Things are bad north of Kyiv as well. One traumatology colleague is caught in occupied territory, tending to 11 civilian wounded – the only surgeon in the town of Dymer, according to Godik.

“He has no anesthesiologist, nothing,” the surgeon said. “He’s already lost one patient.”

Russian troops in the area are becoming increasingly ferocious by the day, he added, a statement confirmed almost verbatim by the Kyiv Independent’s source in the neighboring village of Kozarovichi.

In spite of these horrors, Ohmatdyt staff is doggedly determined to believe in the best. Colleagues and companies from all over the world, including Israel, the U.S. and Switzerland have offered support – money, equipment and other aid, helping keep up spirits and the faith that Ukrainian victory is coming.

“‘Before the war’ and ‘during the war’ – things have completely changed,” said Levitskiy. “I hope there will be an ‘after the war.’”

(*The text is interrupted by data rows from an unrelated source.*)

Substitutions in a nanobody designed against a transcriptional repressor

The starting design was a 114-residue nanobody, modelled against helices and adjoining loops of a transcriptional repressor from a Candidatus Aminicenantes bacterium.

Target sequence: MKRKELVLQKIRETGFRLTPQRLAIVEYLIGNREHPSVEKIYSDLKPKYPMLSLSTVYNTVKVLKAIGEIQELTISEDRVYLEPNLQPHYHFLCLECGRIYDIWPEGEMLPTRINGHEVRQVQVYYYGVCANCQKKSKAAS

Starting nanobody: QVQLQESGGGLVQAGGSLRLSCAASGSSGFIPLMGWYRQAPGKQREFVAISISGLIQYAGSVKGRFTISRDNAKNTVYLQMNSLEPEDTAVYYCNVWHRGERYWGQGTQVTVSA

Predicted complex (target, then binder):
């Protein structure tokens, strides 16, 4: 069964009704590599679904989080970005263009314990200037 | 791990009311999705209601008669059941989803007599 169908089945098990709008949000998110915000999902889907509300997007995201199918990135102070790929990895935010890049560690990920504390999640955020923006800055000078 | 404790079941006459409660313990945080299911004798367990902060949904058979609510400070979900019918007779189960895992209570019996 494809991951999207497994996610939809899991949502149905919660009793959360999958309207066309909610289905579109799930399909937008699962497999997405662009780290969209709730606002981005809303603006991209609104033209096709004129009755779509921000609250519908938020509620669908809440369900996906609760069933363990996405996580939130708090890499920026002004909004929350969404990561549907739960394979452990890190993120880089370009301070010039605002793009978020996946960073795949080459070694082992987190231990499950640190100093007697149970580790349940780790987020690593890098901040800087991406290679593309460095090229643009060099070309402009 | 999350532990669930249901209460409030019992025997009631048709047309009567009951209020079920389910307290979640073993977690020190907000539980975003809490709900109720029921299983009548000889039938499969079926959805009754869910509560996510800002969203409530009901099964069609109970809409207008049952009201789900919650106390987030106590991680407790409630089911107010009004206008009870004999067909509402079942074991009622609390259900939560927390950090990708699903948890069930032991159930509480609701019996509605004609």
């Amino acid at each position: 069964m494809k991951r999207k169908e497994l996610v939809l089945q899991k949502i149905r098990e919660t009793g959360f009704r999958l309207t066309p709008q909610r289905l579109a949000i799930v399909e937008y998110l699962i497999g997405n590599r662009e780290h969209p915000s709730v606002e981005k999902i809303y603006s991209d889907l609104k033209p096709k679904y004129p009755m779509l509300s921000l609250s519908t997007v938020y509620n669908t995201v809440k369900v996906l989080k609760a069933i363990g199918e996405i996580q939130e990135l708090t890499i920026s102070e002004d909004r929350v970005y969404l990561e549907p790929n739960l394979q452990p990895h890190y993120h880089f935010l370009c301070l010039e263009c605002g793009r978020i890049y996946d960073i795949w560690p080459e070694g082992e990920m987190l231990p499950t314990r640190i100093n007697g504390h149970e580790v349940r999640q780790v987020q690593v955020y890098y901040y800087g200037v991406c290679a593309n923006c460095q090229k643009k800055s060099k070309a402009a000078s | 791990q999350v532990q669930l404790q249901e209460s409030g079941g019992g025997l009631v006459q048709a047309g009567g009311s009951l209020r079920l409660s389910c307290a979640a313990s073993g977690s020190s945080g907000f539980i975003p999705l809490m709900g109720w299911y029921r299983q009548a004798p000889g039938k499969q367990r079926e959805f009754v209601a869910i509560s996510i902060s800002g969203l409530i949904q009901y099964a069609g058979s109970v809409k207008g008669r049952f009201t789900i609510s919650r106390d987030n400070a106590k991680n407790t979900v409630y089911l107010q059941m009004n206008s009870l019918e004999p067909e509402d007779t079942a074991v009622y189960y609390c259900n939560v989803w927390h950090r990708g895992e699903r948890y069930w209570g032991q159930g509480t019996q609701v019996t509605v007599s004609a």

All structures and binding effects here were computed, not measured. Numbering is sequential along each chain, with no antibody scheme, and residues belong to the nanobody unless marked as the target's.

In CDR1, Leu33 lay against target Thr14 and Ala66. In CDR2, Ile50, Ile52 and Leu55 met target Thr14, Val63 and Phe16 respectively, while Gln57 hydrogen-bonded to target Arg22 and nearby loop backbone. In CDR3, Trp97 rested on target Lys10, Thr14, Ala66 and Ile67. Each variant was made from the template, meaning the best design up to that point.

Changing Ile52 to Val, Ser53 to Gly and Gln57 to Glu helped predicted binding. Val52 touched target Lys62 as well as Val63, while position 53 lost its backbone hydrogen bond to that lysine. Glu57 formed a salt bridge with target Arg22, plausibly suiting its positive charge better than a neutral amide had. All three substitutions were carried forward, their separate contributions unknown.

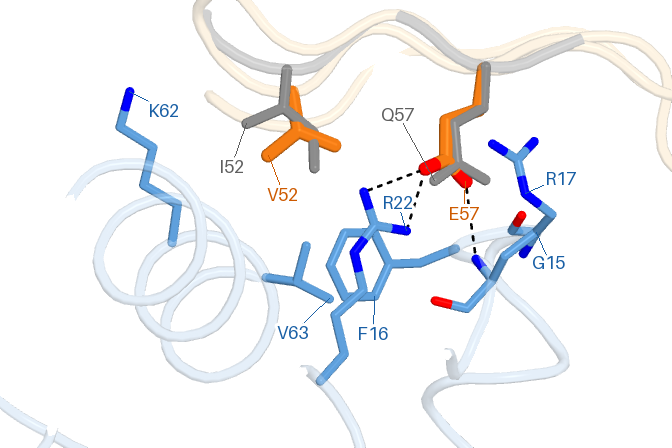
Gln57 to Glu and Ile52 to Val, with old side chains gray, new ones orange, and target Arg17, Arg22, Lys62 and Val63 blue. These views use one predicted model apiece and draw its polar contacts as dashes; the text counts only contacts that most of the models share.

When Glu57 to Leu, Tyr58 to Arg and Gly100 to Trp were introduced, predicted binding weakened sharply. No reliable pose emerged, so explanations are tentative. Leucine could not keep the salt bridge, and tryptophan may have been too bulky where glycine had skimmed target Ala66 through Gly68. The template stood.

A hospital staffer tends to a little girl at Ohmatdyt. (Courtesy)
Young oncology patients unwind at Ohmatdyt. (Courtesy)
Ohmatdyt's first child trauma patient since the war began, wounded by shrapnel to the neck. Despite the surgeons' best efforts, he succumbed to his wounds and died. (Courtesy)
A young oncology patient who had been undergoing treatment at Ohmatdyt. (Courtesy)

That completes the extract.